WHAT TO DO: Look through the records below, count the lines with the word "these", and reply with only the number.

DATASET RECORDS:
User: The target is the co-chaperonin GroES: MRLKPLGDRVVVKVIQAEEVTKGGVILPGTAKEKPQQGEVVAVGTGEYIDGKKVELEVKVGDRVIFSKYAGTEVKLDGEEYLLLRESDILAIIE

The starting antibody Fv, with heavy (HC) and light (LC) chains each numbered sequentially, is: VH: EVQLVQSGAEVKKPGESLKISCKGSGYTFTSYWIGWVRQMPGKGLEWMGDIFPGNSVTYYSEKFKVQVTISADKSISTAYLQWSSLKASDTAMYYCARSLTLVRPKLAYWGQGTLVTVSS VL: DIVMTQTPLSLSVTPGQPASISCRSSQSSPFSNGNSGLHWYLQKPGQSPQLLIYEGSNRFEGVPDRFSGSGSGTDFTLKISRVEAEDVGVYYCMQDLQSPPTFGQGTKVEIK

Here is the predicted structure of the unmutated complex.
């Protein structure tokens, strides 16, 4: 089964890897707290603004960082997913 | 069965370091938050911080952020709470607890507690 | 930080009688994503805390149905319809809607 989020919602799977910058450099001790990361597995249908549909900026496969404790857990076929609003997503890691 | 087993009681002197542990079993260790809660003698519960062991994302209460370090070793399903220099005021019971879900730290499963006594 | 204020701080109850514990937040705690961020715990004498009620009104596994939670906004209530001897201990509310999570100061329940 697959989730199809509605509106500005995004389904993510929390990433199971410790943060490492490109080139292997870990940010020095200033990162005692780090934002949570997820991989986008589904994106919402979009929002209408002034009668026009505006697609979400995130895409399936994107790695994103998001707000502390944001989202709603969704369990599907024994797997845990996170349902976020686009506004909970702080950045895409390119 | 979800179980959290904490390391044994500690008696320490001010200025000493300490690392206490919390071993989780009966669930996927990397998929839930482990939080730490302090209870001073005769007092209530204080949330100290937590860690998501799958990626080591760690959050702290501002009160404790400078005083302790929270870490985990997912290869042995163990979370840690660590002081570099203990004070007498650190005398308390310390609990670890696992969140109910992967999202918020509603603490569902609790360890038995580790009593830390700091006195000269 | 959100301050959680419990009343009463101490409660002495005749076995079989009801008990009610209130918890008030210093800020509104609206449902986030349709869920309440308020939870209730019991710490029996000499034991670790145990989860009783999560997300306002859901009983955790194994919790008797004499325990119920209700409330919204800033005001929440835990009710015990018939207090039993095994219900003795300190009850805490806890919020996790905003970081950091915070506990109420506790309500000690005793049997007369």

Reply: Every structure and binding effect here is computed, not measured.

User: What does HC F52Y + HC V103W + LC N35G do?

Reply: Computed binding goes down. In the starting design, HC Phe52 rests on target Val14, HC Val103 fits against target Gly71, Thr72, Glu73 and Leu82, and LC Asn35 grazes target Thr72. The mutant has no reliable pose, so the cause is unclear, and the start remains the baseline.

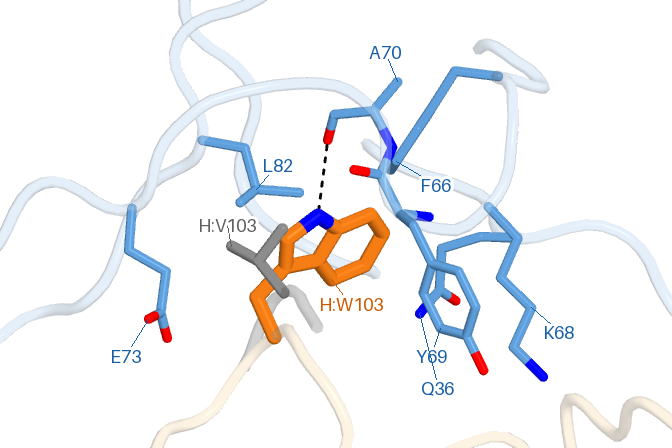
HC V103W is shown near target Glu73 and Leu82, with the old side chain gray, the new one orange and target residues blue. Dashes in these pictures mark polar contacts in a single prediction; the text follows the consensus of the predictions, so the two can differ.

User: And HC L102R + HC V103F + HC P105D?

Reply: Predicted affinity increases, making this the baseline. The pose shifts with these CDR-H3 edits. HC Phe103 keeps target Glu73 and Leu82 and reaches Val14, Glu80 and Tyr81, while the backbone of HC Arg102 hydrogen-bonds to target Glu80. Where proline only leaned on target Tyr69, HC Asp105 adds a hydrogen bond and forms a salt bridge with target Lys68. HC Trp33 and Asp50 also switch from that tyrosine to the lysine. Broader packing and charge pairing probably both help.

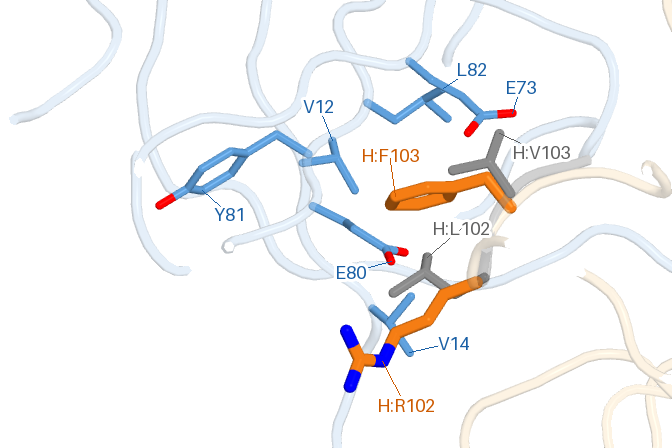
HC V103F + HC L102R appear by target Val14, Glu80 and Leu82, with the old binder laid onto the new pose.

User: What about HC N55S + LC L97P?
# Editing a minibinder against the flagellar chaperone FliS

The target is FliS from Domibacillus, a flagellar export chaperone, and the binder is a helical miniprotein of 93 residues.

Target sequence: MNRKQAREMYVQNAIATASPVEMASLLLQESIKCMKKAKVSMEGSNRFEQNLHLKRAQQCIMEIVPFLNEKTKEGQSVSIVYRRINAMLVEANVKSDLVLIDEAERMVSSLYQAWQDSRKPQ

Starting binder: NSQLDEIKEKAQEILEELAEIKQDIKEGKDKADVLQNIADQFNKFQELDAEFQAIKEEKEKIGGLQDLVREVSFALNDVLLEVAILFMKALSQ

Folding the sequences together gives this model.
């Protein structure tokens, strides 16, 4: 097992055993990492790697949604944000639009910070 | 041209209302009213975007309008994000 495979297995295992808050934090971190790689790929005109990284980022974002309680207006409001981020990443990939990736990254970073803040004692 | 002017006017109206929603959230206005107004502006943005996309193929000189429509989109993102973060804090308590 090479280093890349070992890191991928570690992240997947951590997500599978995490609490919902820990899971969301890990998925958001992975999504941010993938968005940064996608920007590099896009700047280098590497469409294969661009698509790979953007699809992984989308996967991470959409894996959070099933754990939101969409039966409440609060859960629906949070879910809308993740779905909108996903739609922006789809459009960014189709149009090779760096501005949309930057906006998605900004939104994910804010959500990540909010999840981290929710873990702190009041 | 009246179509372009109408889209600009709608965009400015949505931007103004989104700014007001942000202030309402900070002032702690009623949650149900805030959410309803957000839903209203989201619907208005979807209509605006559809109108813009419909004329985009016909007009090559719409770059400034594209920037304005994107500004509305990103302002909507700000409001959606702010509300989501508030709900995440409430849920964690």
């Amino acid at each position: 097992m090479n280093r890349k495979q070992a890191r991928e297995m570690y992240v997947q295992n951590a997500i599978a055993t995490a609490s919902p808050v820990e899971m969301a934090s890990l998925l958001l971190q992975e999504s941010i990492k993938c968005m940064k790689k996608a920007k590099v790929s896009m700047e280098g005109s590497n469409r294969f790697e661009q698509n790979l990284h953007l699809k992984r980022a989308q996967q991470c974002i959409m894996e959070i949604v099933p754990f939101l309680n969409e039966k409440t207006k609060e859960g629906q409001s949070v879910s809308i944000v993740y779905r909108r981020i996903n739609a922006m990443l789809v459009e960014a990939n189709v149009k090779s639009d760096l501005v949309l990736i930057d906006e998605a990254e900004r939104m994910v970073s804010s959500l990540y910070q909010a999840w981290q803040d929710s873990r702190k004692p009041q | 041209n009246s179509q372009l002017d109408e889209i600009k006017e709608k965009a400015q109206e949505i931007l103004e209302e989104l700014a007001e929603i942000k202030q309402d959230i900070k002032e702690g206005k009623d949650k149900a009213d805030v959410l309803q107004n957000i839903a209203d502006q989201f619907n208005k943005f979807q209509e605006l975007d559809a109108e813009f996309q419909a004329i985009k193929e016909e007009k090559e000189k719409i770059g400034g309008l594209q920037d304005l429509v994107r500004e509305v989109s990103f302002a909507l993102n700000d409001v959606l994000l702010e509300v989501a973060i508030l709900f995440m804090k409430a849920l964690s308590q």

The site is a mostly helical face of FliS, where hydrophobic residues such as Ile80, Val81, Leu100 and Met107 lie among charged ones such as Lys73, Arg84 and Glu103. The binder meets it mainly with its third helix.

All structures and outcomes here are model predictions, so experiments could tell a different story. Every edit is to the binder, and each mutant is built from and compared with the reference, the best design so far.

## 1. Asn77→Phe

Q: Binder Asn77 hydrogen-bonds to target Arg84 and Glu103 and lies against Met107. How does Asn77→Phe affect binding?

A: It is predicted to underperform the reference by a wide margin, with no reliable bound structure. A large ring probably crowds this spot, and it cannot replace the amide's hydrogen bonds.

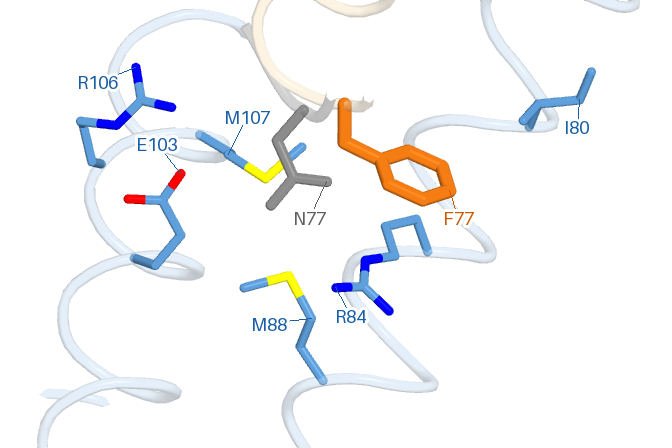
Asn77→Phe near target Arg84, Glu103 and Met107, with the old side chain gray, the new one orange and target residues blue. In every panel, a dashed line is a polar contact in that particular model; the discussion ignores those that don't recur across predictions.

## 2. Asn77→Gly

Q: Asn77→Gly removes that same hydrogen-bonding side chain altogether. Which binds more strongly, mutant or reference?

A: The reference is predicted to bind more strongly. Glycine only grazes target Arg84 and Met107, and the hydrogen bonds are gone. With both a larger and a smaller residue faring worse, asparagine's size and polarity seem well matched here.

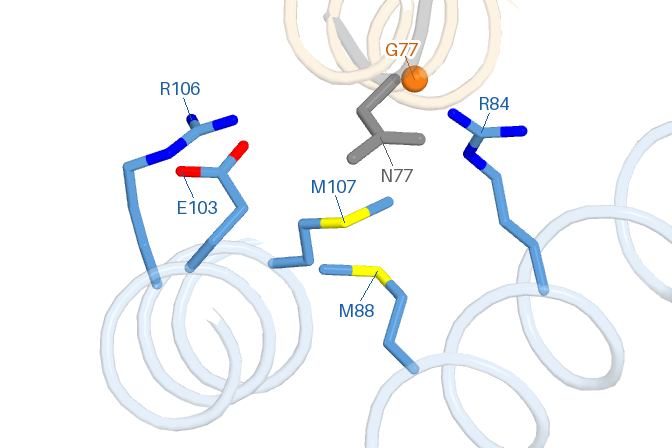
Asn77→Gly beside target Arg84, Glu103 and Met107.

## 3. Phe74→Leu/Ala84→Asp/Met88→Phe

WRITTEN ANSWER: 2